- Directed by: Bill Kroyer
- Story by: Bill Kroyer Rich Moore Brian Jennings
- Produced by: Bill Kroyer
- Animation by: Greg Vanzo Rich Moore Susan Kroyer Chris Bailey Rob Minkoff Alan Smart
- Production company: Kroyer Films, Inc.
- Distributed by: Shorts International (current)
- Release dates: April 16, 1988 (Ottawa International Animation Festival); May 15, 1988 (United States);
- Running time: 5 minutes
- Country: United States
- Language: English

= Technological Threat =

1988 film by Bill Kroyer

Technological Threat is a 1988 American animated short made by Brian Jennings and Bill Kroyer and was produced by Kroyer Films. It was an example of early computer animation, integrated with traditional animation, and is itself an allegory for the possibilities of combining the two. The robots and backgrounds were drawn based on computer-generated 3D models, while the dogs and wolves were drawn by hand.

== Plot ==
The film takes place in an office staffed by wolves who hand-copy documents using pencils. One of them collapses because of overwork. The bulldog boss pushes a button that carries him through a trapdoor below the worker's desk, and replaces him with a robot that writes faster. Another yawns, and is also dropped through a trapdoor under his desk and replaced by a robot. Three more are eliminating for drinking water, sneezing and injury (one of them desperately plugs his nose with two pencils, but is unable to keep from sneezing, propelling the pencils into another's head). They are replaced by more robots. The remaining worker, madly scribbling away, is shocked to discover that his boss has been replaced by a boss robot. When the latter leaves, the last worker decides to take action, and begins destroying the robots in various cartoony ways (blowing one up with a stick of dynamite, dropping another through its desk trapdoor, yet another by hitting it with different objects, and electrically shocking another into a pile of cinders). As the worker and the one remaining robot are locked in a life-or-death struggle, they see the boss robot threatening to push the trapdoor button.
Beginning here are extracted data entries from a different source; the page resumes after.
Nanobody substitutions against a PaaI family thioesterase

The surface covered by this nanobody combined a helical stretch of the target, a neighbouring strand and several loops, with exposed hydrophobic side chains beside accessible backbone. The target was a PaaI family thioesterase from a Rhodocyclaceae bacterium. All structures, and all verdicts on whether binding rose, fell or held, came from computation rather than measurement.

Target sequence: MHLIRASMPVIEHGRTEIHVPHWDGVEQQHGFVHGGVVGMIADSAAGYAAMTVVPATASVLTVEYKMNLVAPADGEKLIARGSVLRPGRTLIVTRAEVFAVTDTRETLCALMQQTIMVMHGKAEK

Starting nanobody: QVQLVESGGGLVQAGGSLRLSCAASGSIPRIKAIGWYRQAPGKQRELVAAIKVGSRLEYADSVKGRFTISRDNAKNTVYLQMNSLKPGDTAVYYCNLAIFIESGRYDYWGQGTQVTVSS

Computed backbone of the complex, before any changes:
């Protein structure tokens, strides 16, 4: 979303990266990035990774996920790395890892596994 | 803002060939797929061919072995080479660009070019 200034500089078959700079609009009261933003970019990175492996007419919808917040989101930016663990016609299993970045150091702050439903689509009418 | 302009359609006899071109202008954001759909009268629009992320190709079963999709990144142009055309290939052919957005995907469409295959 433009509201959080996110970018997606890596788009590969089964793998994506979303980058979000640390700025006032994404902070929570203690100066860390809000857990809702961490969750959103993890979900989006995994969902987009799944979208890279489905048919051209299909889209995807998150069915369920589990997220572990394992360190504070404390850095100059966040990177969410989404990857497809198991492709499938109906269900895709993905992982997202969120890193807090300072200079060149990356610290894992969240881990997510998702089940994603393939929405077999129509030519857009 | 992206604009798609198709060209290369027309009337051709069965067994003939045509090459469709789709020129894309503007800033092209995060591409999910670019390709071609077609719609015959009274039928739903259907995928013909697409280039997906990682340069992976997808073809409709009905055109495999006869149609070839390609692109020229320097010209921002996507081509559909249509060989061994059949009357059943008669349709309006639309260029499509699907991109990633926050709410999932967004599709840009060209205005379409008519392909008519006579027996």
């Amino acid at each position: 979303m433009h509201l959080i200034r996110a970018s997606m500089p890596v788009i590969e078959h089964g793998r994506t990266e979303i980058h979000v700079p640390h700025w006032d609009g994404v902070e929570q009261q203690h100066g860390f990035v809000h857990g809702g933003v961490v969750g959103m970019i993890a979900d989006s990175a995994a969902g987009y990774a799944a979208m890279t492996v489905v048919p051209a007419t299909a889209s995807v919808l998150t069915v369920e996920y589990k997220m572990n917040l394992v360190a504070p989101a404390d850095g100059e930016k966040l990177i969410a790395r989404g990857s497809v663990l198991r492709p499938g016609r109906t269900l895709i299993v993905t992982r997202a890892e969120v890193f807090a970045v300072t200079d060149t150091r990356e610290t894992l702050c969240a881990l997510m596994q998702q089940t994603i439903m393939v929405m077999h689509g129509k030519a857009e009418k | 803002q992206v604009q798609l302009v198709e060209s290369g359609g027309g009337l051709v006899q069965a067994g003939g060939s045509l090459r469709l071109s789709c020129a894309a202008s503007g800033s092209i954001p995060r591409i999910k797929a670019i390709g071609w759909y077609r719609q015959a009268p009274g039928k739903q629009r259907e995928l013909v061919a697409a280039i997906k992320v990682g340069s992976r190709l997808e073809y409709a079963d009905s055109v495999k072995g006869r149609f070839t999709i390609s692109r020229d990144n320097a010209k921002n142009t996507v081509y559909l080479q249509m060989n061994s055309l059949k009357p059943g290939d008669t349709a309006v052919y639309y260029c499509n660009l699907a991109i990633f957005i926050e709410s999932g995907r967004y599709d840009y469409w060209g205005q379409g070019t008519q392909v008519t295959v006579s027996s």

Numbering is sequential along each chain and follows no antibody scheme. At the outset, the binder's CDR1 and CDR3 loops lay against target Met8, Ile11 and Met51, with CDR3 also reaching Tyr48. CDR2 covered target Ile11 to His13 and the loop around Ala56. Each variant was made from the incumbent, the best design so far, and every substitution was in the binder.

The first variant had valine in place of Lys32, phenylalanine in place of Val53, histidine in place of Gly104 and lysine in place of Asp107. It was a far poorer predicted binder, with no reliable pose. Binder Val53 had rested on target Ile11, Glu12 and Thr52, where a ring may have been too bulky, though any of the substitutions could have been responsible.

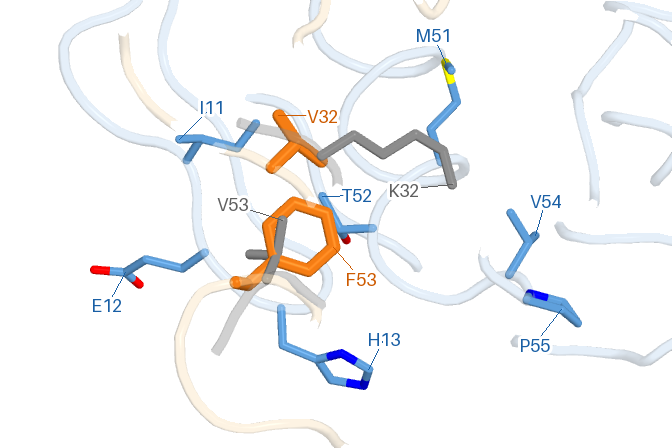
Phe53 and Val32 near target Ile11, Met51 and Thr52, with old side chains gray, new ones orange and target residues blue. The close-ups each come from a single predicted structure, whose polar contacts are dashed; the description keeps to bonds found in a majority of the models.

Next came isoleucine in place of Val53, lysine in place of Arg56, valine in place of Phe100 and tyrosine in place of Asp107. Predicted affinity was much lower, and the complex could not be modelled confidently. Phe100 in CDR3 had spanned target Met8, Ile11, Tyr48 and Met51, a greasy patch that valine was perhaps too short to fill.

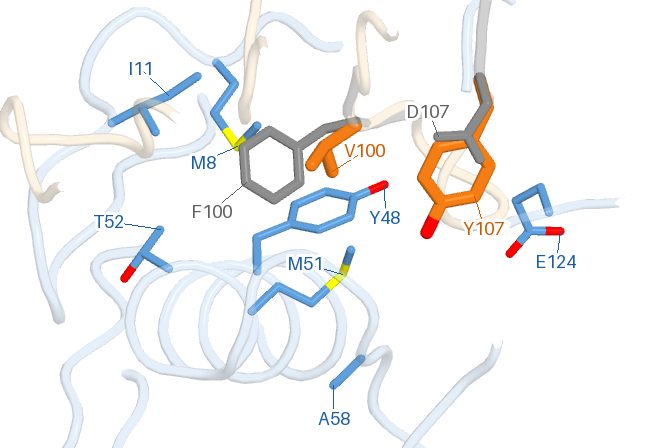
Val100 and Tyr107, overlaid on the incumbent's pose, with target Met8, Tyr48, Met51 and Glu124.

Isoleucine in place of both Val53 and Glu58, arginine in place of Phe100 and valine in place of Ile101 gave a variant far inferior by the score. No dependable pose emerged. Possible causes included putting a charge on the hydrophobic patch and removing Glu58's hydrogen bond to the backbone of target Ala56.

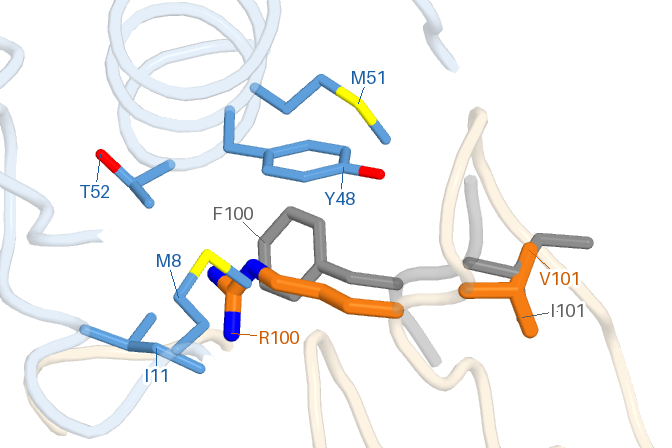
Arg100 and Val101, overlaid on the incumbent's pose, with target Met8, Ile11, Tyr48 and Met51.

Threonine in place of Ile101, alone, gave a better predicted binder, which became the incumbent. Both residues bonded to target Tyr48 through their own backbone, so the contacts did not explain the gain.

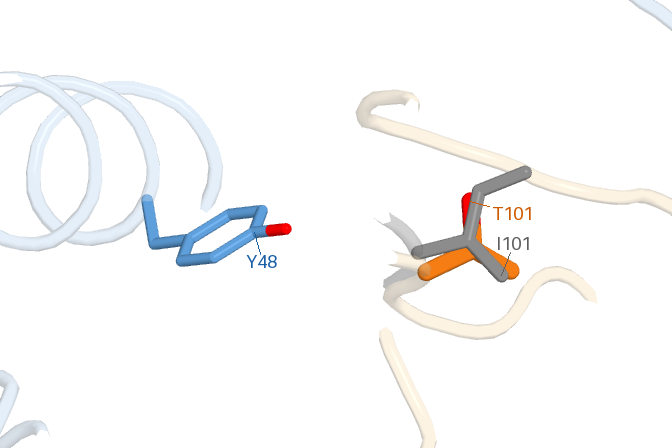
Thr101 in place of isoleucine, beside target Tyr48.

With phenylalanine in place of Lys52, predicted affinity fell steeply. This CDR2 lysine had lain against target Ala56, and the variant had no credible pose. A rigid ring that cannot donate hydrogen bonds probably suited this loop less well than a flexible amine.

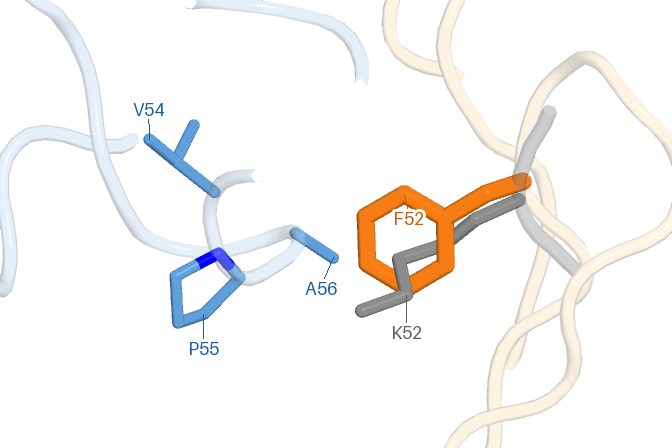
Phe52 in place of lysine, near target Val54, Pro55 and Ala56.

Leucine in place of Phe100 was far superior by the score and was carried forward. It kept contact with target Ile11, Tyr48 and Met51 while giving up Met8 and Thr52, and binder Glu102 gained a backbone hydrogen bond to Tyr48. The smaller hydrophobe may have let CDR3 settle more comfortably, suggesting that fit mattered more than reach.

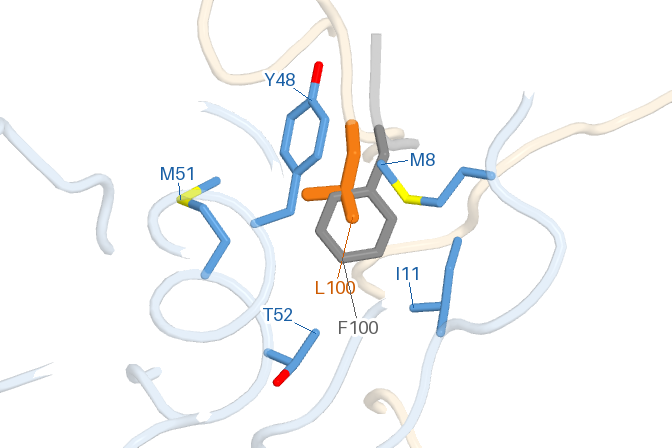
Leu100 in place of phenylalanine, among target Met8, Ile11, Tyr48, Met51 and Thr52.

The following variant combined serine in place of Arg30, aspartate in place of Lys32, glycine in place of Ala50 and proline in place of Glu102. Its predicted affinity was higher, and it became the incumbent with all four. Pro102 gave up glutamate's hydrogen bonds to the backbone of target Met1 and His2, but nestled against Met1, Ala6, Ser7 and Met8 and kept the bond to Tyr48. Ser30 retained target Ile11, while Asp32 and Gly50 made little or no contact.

In a sudden instance of cooperating, they shove the trapdoor beneath the boss robot, who falls in. As the two workers peer down the open trapdoor, the remaining worker becomes aware of the opportunity being presented and shoves the robot in thus ending the film with a cigar in his hand and eventually pushing the trapdoor button on the viewer.

== Credits ==
=== Staff ===
- Producer/Director: Bill Kroyer
- Technical Director: Brian Jennings
- Character Animation: Greg Vanzo, Rich Moore, Susan Kroyer, Chris Bailey, Rob Minkoff, Alan Smart
- Computer Animation: Bill Kroyer
- Character Design: Bill Kroyer, Rich Moore, Brian Jennings
- Script: Bill Kroyer, Rich Moore, Brian Jennings
- Test Camera: Klasky/Csupo, Inc.
- Ink & Paint/Production Camera: Hanho Heung-up Co., Ltd.
- Production: Kroyer Films

The film's credits give "special thanks to" Brad Bird, Yutaka Fujioka, Mike Giaimo, Masami Hata, Gábor Csupó, and Bill Hedge.

== Accolades and legacy==
Technological Threat was featured on the VHS and DVD Computer Animation Festival, Vol. 2 and Computer Animation Festival Vol. 3 (renamed Computer Animation Experience in 2001). It also aired in the second third-season episode of Liquid Television, in 1993.

At the 1988 Ottawa International Animation Festival, Technological Threat shared the prize for "Best film under 5 minutes" with Paul Vester's Picnic. It was nominated for the Academy Award for Best Animated Short Film in 1989, but lost to a fully CGI short: Pixar's Tin Toy. It also won the Apollo Award at the Annecy Animation Festival.

It was also part of the International Tournee of Animation alongside fellow Oscar nominee The Cat Came Back.

The Academy Film Archive preserved Technological Threat in 2013.